Meksika’ya döndükten sonra yurdunun gerçeklerini, Meksikalılık sorununu inceleyen denemelerini yazdı. Bilinçle, Meksika’daki İspanyol kökleri aramaya başladı... İlk şiirlerinde ve eleştirel yapıtlarında, çağdaş İspanyol yazarlarından Unamuno ve Machado’nun izleri görülür.


Birleştirici unsur olarak rol oynayan İspanya İç Savaşı’nın hemen ertesine rastlayan yıllarda, Bergamin’in İspanya’da bulunuşu; Paz’ın üzerinde bir başka İspanyol yazarın da etkili olmasına yol açmıştır.

Bergamin’in de yönlendirmesiyle Paz, İspanyol yazınını, Alman Romantiklerini, Lautreaumont’la gerçeküstücüleri ve Heidegger’i okudu.

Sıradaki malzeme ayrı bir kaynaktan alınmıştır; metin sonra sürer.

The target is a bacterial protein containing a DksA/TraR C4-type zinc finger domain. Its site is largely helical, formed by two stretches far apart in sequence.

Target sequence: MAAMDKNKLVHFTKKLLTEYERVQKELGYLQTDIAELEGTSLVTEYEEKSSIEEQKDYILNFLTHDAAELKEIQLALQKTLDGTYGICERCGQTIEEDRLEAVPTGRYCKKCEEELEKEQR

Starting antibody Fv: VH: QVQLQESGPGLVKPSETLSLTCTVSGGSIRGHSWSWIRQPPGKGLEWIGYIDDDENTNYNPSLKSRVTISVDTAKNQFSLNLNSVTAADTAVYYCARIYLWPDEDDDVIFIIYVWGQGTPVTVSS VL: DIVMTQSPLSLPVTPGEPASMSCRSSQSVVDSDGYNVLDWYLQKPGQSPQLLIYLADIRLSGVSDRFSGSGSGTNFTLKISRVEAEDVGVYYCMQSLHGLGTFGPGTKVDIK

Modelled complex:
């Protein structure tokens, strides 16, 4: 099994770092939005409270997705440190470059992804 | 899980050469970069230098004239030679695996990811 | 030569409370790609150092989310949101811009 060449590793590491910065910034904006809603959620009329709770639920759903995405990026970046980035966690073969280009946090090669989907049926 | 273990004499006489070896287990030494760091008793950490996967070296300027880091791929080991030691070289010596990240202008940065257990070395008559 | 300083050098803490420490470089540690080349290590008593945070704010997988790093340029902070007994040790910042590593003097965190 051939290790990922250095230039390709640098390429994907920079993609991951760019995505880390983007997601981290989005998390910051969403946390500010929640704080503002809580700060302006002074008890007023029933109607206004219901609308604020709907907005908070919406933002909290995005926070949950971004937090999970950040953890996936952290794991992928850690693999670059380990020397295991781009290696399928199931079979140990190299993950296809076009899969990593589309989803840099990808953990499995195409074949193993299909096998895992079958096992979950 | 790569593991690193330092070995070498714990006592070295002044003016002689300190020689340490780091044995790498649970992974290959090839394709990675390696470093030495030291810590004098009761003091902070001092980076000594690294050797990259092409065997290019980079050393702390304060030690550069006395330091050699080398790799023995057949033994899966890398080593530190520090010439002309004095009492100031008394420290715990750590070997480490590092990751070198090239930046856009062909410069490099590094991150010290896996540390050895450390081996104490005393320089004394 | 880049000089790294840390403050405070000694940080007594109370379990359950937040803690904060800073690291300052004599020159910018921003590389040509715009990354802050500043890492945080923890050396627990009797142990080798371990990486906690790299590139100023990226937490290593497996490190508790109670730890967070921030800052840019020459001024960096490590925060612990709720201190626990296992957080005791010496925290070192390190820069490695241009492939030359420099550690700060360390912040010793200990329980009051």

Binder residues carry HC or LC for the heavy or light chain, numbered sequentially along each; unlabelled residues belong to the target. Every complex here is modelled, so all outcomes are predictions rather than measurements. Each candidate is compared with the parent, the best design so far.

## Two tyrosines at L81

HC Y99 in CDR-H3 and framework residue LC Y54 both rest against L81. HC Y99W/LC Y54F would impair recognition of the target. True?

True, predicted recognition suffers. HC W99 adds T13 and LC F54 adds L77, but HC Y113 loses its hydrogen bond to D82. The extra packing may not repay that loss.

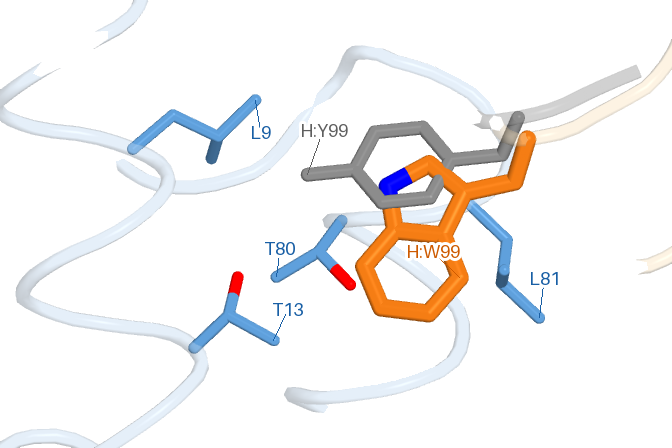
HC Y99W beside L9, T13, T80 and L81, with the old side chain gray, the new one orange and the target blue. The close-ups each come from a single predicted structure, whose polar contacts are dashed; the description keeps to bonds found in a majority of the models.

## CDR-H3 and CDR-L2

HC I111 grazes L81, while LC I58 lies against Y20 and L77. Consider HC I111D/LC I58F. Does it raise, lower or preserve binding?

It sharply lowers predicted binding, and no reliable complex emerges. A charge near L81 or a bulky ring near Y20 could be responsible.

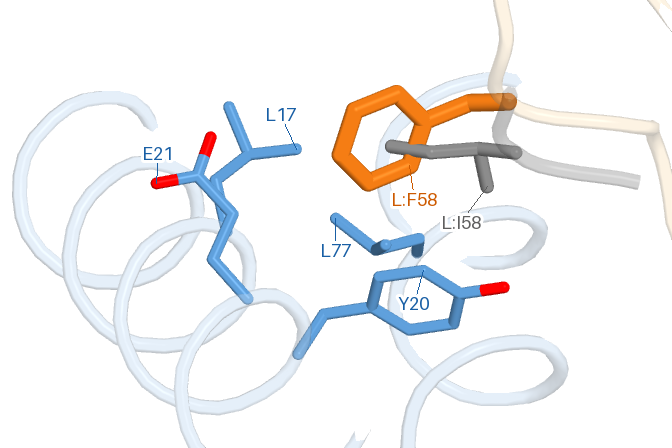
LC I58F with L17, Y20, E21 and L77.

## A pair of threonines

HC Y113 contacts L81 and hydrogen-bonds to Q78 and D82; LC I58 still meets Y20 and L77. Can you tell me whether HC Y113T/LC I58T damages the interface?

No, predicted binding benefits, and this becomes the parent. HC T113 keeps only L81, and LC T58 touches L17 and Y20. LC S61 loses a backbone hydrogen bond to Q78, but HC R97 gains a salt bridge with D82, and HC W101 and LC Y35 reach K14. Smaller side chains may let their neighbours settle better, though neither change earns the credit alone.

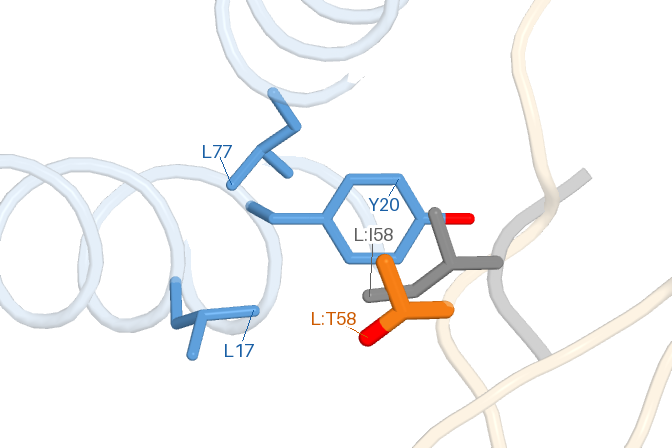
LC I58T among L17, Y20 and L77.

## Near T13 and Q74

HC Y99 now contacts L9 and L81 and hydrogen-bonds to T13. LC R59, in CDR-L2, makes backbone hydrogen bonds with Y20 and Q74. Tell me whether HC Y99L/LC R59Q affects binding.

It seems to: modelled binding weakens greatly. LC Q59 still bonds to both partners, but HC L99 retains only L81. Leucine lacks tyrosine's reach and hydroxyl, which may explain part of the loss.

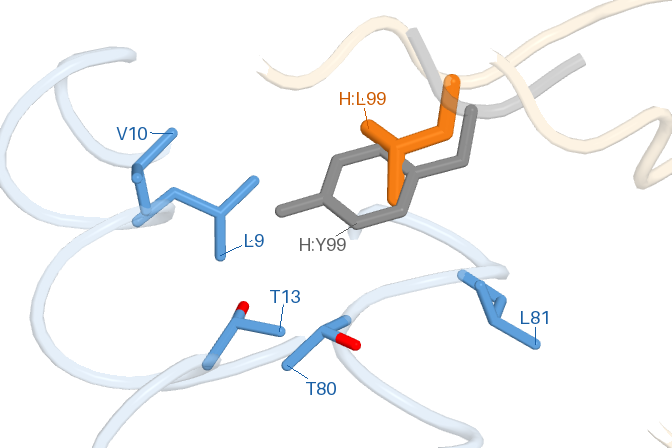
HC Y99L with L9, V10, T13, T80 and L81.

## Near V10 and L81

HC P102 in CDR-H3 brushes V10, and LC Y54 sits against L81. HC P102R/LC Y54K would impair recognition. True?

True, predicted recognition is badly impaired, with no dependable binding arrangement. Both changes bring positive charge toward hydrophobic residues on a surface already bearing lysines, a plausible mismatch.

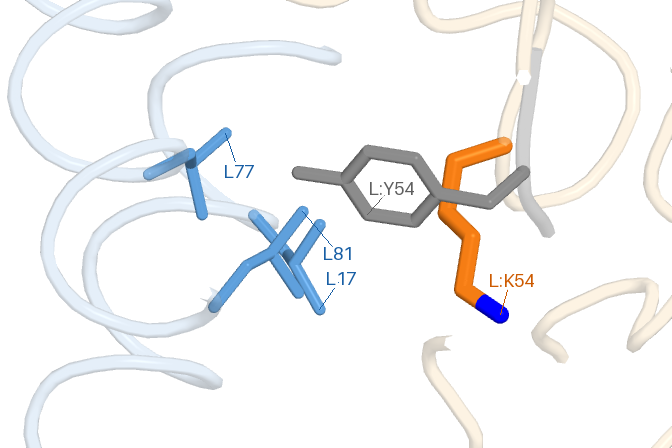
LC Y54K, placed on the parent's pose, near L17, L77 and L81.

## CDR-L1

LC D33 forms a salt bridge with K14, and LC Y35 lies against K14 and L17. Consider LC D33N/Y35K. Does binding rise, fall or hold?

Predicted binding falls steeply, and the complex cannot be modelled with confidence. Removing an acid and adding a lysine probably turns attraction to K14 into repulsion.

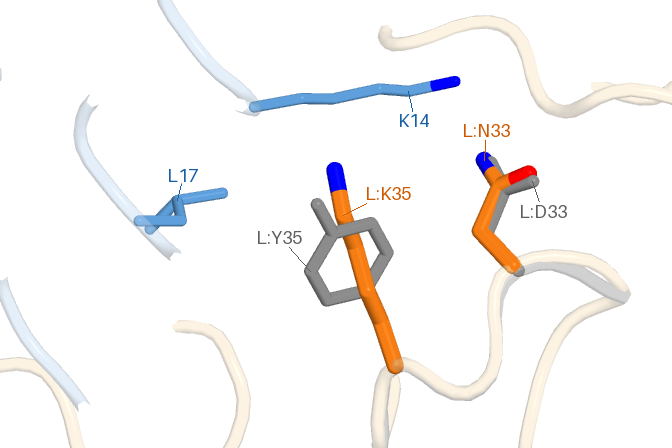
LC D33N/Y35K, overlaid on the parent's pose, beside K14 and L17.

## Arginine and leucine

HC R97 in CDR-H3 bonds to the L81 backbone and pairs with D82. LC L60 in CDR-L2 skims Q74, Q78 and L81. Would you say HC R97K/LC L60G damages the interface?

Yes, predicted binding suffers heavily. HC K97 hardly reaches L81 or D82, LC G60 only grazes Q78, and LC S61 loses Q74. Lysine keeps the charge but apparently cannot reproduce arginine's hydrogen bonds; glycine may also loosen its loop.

O zamanlar yaygın olan modaya uymak kaygısı ya da yalnızca yönlendirmelerle yetinmeyip; istekle, düzenli olarak 1945’lerde Fransız Yazını’ndan Sartre ve Camus’yü; 1965’lerde de Levi-Strauss ‘la Alan Robbe-Grillet’yi inceledi.. Bu işi o denli önemseyerek yaptı ki; zaman zaman Fransız yazınını fazlaca incelediği yolunda eleştiriler de almıştır. Paz, bu dönemlerde sürrealistlerle sıkı bir ilişkiye girdi ve onlardan etkilendi... Toplantılarının çoğuna katıldı, bildiriler imzaladı.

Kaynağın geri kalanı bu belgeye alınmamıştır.